Source data:
►
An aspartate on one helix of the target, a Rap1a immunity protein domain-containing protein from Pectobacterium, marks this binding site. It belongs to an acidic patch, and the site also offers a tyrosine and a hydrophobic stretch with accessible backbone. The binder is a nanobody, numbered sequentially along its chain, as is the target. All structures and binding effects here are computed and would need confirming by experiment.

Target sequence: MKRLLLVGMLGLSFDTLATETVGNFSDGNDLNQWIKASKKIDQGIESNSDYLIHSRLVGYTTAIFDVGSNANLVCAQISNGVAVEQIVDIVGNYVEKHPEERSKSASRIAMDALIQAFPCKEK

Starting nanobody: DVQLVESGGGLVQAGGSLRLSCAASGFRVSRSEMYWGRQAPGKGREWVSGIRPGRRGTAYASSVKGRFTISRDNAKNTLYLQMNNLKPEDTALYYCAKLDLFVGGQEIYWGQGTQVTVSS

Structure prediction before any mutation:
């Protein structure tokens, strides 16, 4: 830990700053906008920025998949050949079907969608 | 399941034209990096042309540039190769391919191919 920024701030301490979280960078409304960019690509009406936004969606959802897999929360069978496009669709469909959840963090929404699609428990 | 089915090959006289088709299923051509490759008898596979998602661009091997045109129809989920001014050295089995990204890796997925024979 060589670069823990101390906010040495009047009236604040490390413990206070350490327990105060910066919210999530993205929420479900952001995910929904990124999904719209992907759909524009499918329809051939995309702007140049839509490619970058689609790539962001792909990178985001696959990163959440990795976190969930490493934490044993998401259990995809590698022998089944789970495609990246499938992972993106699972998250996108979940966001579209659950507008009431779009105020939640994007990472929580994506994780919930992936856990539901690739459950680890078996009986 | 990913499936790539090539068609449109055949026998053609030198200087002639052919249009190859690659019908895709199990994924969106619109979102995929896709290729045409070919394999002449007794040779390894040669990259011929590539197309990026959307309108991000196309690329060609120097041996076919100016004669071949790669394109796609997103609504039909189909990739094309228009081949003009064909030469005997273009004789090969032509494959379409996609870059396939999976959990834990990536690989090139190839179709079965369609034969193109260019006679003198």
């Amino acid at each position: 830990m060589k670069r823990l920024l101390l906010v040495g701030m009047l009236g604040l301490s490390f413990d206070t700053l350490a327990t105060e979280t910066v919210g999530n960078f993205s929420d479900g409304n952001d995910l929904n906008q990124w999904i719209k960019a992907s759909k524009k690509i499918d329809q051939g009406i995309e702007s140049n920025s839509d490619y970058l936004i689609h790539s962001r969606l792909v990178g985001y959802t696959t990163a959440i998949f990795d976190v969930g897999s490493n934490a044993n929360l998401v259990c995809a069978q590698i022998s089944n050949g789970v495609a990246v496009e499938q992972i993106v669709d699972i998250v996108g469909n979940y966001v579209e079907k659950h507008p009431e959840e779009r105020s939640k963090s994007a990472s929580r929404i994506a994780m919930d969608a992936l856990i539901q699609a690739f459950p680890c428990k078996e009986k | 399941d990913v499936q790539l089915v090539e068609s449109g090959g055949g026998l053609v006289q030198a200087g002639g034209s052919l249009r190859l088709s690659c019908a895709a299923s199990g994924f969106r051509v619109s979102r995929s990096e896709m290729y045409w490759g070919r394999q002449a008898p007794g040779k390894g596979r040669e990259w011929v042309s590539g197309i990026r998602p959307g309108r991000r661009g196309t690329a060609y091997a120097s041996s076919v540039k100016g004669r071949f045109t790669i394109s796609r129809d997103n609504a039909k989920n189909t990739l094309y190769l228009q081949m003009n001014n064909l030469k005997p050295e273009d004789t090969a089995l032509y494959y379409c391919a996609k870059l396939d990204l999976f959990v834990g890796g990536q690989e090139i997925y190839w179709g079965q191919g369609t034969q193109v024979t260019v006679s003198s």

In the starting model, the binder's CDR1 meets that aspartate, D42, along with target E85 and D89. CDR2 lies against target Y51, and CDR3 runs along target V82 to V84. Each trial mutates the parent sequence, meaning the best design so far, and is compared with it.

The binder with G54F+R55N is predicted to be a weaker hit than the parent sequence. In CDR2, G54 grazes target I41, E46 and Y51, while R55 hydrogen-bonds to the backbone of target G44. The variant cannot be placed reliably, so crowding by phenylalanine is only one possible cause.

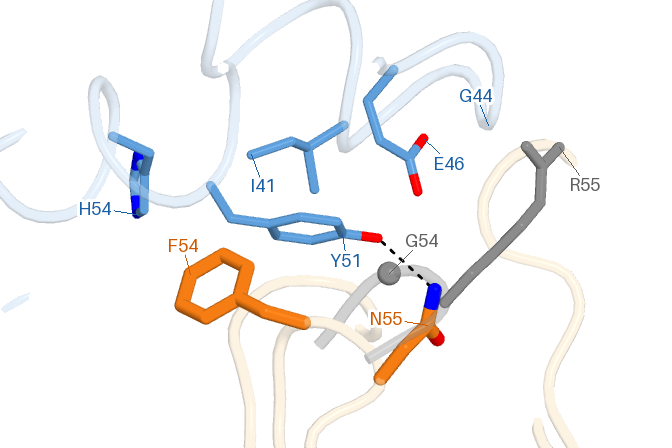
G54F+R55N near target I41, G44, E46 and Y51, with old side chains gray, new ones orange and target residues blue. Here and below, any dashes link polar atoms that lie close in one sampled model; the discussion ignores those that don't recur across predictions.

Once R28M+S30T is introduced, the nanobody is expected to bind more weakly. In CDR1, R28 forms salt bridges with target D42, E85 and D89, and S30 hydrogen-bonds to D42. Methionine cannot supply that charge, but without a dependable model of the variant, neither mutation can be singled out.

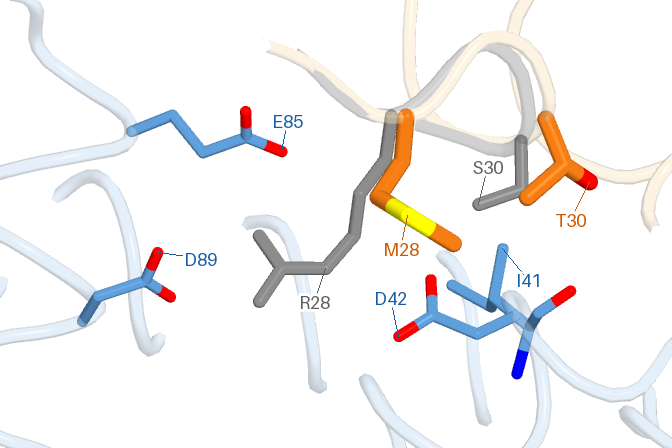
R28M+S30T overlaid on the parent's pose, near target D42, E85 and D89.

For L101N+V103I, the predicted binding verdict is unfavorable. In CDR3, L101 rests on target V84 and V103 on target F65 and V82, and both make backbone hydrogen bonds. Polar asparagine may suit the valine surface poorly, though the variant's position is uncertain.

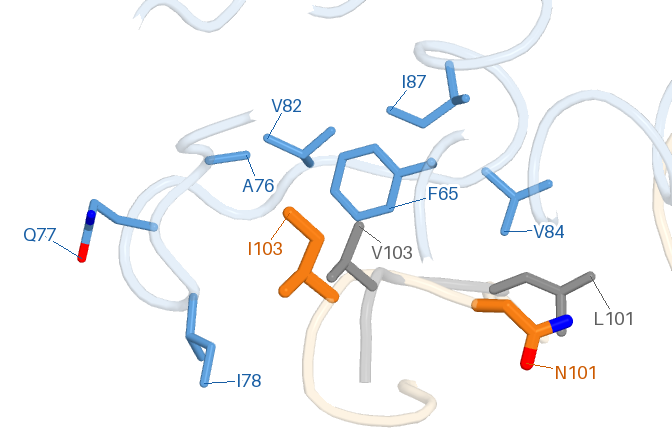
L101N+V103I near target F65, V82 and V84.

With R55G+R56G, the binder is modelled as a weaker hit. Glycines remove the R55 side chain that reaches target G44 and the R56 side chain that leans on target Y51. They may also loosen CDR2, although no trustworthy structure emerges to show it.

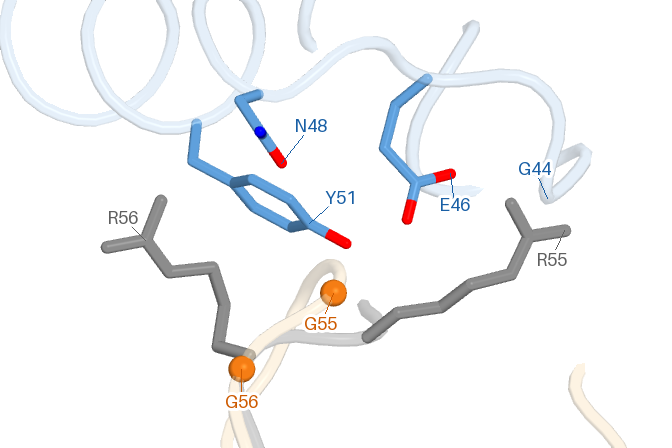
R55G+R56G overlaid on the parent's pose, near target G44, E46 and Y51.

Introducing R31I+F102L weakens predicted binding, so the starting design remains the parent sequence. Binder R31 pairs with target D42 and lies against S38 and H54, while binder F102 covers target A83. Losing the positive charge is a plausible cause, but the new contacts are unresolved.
◄
I'd like the lines above from the one with "In the starting" up to and including the one with "The binder with" copied exactly, with no other lines.

In the starting model, the binder's CDR1 meets that aspartate, D42, along with target E85 and D89. CDR2 lies against target Y51, and CDR3 runs along target V82 to V84. Each trial mutates the parent sequence, meaning the best design so far, and is compared with it.

The binder with G54F+R55N is predicted to be a weaker hit than the parent sequence. In CDR2, G54 grazes target I41, E46 and Y51, while R55 hydrogen-bonds to the backbone of target G44. The variant cannot be placed reliably, so crowding by phenylalanine is only one possible cause.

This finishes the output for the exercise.